## What is expected
For this task, output exactly the lines of the material below starting at the line with "The third mutant, p.Lys16Phe/Phe30Leu, changed" and ending at the line with "Binder p.Phe30Leu beside"; pictures are to be excluded.
○ ○ ○ ○ ○
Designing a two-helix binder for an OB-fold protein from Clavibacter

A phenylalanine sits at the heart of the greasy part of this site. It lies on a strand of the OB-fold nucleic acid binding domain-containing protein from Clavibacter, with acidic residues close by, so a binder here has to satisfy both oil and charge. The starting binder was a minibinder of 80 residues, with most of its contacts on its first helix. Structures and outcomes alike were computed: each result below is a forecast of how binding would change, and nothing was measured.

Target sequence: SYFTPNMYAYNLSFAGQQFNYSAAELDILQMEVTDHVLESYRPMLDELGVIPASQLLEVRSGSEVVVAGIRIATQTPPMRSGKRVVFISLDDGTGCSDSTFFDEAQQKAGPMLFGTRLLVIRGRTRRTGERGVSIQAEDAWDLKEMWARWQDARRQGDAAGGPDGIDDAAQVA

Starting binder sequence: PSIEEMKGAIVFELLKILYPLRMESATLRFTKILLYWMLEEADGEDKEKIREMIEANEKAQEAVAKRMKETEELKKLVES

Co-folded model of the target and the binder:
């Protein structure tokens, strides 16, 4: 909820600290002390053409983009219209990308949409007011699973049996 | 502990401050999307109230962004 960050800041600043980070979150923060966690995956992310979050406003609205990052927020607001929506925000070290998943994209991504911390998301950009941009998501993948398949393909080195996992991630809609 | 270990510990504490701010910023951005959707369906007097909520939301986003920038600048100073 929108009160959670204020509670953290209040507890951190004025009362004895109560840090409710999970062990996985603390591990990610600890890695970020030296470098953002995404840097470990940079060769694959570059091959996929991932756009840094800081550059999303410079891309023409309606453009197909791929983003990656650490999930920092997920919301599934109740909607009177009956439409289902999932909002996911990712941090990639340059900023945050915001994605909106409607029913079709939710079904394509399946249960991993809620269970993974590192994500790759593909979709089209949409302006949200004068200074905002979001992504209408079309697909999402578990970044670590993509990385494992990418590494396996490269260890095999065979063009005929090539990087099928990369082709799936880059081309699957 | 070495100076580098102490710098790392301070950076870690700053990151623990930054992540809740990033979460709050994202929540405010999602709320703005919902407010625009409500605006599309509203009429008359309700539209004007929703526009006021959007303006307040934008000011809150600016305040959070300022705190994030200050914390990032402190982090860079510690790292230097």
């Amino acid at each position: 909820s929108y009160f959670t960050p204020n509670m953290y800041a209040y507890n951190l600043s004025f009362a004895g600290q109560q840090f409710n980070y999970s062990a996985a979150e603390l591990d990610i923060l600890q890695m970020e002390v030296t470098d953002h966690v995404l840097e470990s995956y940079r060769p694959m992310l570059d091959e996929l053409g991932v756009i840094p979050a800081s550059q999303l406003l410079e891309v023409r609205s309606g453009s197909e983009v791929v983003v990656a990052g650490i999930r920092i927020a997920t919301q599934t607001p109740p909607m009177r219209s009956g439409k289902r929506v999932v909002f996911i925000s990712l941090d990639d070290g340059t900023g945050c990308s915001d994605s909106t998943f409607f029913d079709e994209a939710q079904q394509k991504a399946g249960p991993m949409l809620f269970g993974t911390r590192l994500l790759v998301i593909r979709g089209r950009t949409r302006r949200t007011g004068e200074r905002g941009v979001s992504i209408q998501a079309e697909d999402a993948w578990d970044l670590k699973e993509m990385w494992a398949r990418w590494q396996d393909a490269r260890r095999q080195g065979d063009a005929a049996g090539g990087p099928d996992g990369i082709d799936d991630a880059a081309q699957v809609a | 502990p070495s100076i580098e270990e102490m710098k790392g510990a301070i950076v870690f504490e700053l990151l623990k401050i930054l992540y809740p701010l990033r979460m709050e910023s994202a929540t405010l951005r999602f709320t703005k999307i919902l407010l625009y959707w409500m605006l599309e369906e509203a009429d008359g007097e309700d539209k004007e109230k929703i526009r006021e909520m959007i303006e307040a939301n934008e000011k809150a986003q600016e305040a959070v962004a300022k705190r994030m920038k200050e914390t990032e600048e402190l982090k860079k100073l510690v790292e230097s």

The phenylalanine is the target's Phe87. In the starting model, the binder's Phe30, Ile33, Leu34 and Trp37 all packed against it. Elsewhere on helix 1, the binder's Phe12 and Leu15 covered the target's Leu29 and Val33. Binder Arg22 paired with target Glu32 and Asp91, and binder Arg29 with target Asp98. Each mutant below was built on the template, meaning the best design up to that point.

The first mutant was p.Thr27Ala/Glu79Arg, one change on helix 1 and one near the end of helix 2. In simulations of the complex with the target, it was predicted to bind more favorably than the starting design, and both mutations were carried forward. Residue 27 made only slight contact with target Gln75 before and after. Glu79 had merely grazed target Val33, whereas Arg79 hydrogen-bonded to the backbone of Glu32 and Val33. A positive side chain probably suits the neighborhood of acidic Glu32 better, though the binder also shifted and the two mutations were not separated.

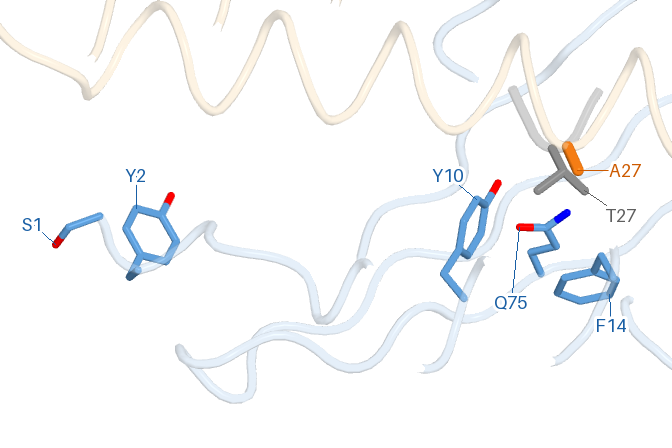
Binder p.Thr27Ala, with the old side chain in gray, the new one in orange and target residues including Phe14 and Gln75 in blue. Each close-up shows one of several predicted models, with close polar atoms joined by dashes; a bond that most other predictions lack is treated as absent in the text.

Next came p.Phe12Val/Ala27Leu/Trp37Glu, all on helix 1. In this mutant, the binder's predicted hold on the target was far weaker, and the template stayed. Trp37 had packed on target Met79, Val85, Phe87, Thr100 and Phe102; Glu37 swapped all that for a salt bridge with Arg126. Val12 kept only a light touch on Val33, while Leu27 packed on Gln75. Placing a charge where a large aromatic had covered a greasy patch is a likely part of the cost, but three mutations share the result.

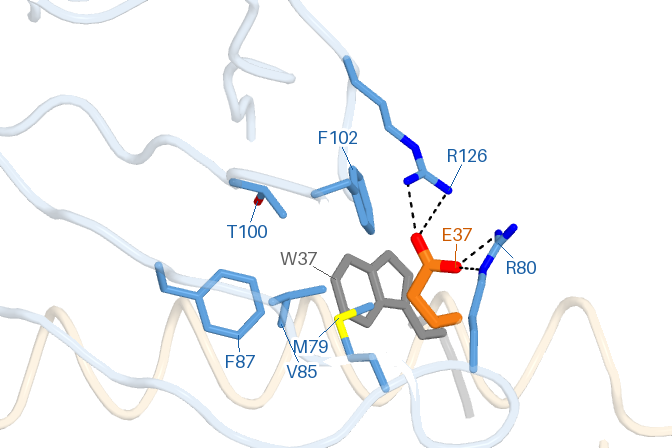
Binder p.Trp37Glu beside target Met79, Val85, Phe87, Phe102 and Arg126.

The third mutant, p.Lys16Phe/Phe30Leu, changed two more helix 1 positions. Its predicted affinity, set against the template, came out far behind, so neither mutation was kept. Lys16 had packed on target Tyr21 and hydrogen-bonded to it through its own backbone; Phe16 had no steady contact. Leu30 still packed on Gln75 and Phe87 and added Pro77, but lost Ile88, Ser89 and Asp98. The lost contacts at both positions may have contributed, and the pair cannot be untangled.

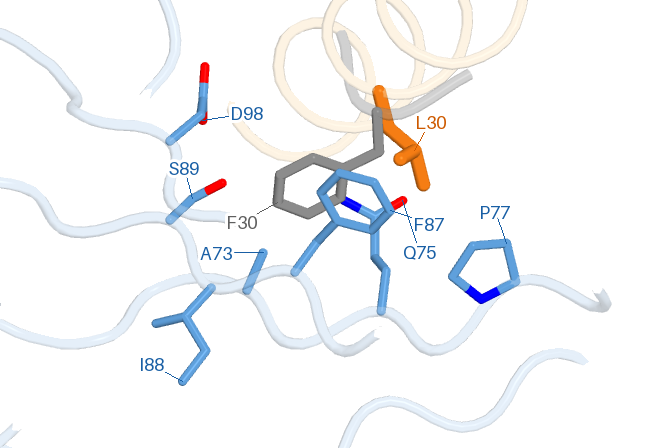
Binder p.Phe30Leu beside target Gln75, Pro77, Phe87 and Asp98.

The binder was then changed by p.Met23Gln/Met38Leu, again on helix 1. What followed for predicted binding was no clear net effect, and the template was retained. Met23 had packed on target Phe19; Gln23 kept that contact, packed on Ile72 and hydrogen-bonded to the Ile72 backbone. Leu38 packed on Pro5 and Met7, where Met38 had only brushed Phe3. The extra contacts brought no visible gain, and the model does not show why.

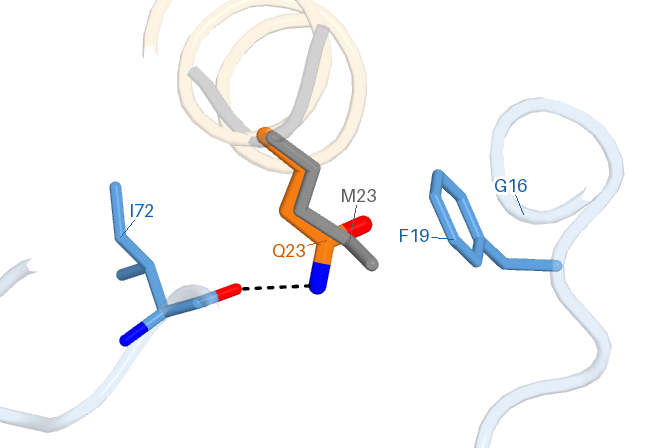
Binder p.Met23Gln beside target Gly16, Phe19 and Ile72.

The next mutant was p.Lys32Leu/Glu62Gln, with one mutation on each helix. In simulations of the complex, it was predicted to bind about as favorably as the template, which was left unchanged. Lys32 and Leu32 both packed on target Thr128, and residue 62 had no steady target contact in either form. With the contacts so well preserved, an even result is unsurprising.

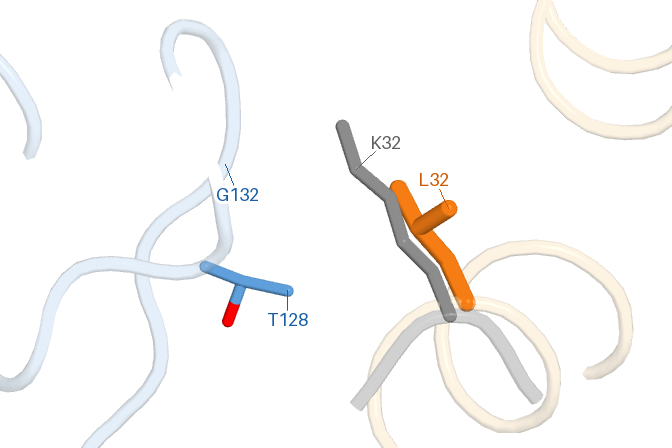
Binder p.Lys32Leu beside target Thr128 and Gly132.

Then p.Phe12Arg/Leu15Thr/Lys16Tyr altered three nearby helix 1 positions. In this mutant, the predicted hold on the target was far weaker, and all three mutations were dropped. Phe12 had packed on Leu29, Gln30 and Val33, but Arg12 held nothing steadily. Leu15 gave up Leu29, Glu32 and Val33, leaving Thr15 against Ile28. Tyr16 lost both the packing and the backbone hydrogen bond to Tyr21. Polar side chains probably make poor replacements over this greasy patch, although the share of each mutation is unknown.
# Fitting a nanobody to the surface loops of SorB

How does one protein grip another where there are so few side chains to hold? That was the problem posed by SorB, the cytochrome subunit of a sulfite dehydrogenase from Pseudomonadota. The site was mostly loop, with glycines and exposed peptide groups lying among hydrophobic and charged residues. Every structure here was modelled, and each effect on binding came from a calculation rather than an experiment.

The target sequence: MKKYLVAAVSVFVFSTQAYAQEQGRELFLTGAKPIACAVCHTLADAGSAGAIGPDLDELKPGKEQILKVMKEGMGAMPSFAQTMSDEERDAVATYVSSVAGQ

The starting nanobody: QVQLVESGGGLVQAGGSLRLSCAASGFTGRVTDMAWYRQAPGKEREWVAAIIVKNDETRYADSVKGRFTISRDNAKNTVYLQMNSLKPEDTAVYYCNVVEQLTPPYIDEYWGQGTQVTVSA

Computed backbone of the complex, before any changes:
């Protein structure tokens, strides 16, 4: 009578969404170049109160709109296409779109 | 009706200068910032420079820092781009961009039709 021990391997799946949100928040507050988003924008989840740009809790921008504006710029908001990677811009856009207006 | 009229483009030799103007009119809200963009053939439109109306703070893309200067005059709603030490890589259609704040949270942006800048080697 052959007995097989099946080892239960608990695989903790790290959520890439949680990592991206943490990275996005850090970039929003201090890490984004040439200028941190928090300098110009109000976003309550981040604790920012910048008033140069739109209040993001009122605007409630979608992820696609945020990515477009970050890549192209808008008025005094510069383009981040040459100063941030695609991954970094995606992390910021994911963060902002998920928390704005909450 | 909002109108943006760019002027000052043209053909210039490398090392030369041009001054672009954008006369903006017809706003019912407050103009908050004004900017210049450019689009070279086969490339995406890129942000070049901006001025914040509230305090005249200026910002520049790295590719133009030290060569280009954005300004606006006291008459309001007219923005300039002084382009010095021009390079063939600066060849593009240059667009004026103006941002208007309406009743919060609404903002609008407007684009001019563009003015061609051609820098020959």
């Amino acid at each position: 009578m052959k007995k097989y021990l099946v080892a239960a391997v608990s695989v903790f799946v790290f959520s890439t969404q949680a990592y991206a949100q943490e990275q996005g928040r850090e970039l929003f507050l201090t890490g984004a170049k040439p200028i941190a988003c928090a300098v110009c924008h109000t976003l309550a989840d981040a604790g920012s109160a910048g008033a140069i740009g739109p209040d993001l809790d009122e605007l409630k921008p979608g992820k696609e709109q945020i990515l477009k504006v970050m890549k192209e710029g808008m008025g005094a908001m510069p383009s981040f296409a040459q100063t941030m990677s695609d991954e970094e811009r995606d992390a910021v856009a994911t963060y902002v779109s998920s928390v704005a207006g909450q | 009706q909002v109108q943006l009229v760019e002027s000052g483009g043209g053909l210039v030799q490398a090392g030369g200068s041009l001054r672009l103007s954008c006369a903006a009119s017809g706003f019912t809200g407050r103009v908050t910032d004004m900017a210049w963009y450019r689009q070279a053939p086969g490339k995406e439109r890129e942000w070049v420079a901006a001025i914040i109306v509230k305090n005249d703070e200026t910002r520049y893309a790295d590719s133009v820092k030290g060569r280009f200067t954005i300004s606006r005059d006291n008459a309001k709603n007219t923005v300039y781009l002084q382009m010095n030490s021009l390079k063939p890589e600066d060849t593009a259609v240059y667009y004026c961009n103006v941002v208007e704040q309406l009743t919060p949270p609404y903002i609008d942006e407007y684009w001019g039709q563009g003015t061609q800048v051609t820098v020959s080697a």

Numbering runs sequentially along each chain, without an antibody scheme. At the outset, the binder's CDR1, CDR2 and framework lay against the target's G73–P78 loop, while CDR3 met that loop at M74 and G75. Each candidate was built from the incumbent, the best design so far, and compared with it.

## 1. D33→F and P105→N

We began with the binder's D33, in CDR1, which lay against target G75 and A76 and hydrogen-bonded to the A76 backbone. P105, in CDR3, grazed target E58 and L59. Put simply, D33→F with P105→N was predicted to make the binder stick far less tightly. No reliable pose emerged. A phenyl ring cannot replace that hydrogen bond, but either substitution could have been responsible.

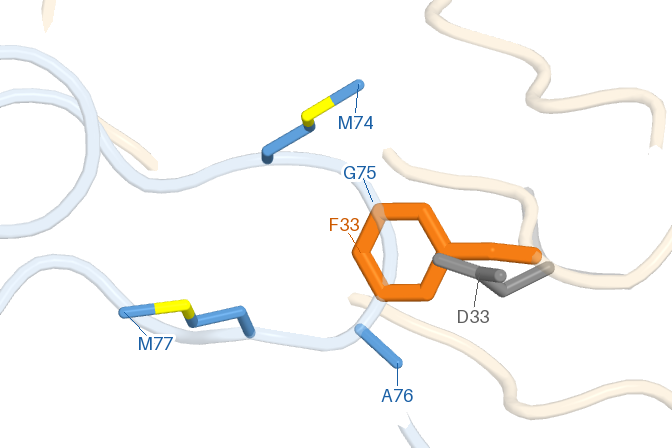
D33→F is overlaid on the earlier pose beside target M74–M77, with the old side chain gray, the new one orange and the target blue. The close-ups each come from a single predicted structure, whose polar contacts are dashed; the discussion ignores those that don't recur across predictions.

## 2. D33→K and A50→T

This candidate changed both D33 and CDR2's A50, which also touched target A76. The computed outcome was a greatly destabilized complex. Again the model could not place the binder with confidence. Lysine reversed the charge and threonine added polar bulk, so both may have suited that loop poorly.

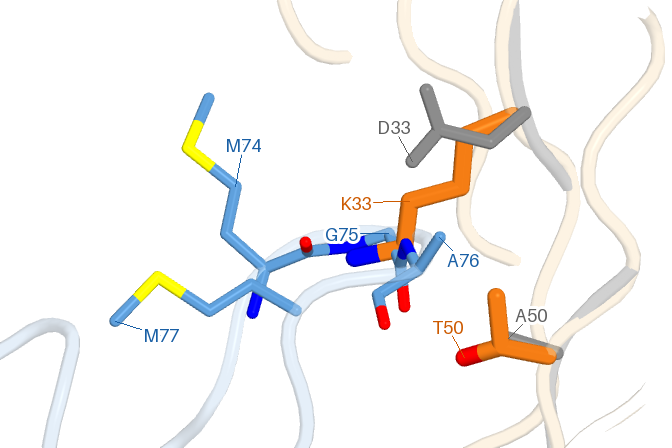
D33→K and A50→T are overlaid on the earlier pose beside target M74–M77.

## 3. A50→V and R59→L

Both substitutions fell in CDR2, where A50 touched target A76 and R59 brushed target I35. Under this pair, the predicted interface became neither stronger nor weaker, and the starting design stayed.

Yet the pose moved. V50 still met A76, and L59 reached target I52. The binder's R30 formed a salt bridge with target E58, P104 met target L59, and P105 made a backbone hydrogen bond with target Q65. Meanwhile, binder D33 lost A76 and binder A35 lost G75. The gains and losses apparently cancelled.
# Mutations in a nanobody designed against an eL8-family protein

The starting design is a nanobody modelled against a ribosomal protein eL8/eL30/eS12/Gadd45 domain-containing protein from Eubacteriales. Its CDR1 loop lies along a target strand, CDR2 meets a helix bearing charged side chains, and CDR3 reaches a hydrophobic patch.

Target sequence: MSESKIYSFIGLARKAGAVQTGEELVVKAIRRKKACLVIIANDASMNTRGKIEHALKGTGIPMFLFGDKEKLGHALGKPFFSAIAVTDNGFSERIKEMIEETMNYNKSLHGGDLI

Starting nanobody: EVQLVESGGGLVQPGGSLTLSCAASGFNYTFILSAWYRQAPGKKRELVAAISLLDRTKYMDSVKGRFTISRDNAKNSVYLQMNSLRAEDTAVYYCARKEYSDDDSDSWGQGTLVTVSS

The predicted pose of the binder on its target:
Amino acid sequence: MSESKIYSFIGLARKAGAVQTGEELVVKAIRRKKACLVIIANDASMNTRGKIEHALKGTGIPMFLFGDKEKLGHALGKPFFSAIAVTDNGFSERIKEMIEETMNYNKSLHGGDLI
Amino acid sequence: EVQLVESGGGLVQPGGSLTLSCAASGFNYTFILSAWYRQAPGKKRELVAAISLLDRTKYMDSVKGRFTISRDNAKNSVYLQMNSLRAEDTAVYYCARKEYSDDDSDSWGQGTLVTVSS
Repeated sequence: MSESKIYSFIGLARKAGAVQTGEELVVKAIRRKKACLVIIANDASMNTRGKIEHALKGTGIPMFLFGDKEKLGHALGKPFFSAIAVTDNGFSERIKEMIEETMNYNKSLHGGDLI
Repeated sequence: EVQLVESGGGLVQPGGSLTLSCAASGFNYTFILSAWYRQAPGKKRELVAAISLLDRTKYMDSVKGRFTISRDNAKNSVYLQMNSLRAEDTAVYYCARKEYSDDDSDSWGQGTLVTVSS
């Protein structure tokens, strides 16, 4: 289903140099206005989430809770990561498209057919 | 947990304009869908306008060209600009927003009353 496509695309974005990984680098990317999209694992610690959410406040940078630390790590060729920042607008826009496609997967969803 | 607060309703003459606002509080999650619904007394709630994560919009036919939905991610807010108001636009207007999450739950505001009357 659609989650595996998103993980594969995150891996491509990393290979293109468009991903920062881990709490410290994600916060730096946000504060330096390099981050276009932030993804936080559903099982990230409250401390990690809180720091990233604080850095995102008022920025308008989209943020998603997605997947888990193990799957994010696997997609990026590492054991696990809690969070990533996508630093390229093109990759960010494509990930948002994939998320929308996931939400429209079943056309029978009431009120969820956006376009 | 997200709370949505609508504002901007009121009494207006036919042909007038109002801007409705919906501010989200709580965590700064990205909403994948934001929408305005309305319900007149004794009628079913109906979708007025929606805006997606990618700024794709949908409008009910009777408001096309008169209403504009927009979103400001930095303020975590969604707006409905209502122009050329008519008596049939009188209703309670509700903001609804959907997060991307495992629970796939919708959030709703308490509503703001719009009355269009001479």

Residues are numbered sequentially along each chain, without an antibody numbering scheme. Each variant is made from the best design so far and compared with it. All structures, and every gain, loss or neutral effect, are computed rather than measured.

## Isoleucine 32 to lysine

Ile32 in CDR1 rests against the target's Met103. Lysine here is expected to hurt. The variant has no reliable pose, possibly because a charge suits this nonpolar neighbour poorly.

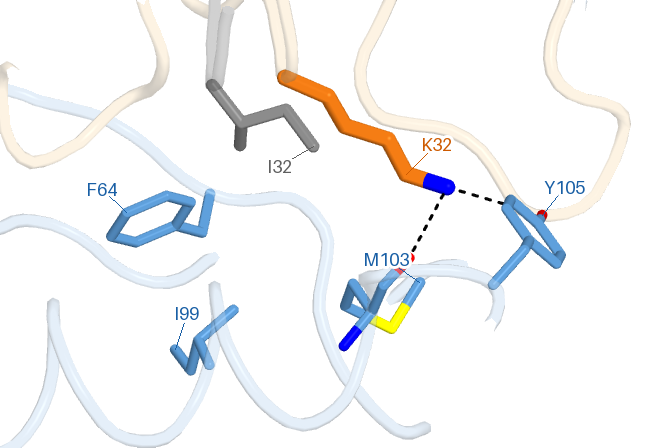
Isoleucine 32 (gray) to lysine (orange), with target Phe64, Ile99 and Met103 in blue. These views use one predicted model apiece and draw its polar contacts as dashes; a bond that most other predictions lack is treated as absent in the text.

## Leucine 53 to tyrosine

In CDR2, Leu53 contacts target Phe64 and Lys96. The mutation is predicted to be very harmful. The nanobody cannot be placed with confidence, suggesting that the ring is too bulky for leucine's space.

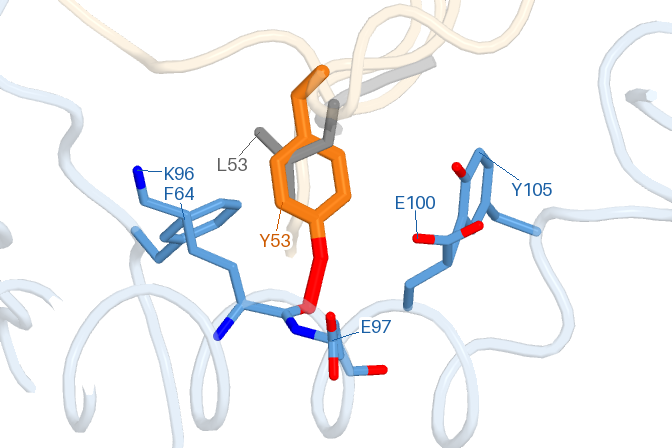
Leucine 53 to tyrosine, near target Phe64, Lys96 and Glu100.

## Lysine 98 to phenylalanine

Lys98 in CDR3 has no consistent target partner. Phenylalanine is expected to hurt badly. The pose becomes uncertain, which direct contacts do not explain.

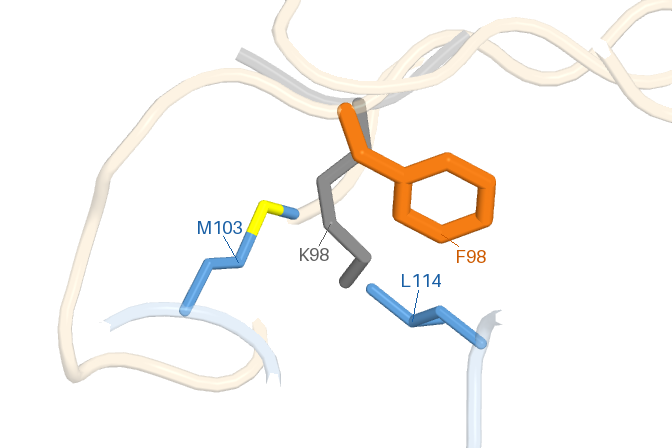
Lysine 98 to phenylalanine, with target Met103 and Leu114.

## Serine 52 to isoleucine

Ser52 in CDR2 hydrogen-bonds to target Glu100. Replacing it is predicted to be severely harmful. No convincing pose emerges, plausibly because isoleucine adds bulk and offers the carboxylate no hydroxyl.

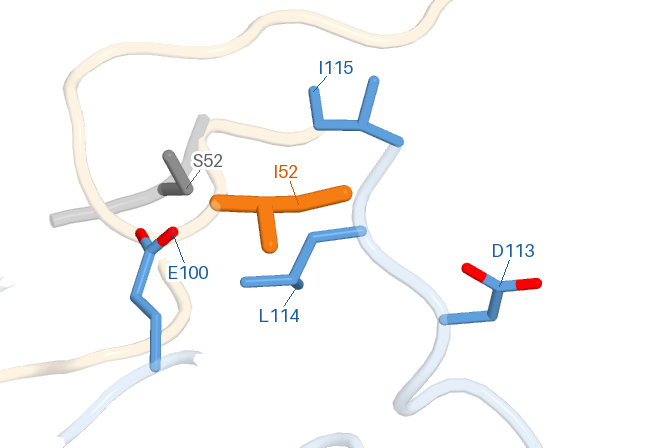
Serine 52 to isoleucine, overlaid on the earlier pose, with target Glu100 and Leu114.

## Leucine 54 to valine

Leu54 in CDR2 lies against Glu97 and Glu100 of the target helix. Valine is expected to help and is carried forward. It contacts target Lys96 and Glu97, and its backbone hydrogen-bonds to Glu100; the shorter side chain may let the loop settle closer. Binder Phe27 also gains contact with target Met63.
○ ○ ○ ○ ○
## Solution to the exercise
The third mutant, p.Lys16Phe/Phe30Leu, changed two more helix 1 positions. Its predicted affinity, set against the template, came out far behind, so neither mutation was kept. Lys16 had packed on target Tyr21 and hydrogen-bonded to it through its own backbone; Phe16 had no steady contact. Leu30 still packed on Gln75 and Phe87 and added Pro77, but lost Ile88, Ser89 and Asp98. The lost contacts at both positions may have contributed, and the pair cannot be untangled.

Binder p.Phe30Leu beside target Gln75, Pro77, Phe87 and Asp98.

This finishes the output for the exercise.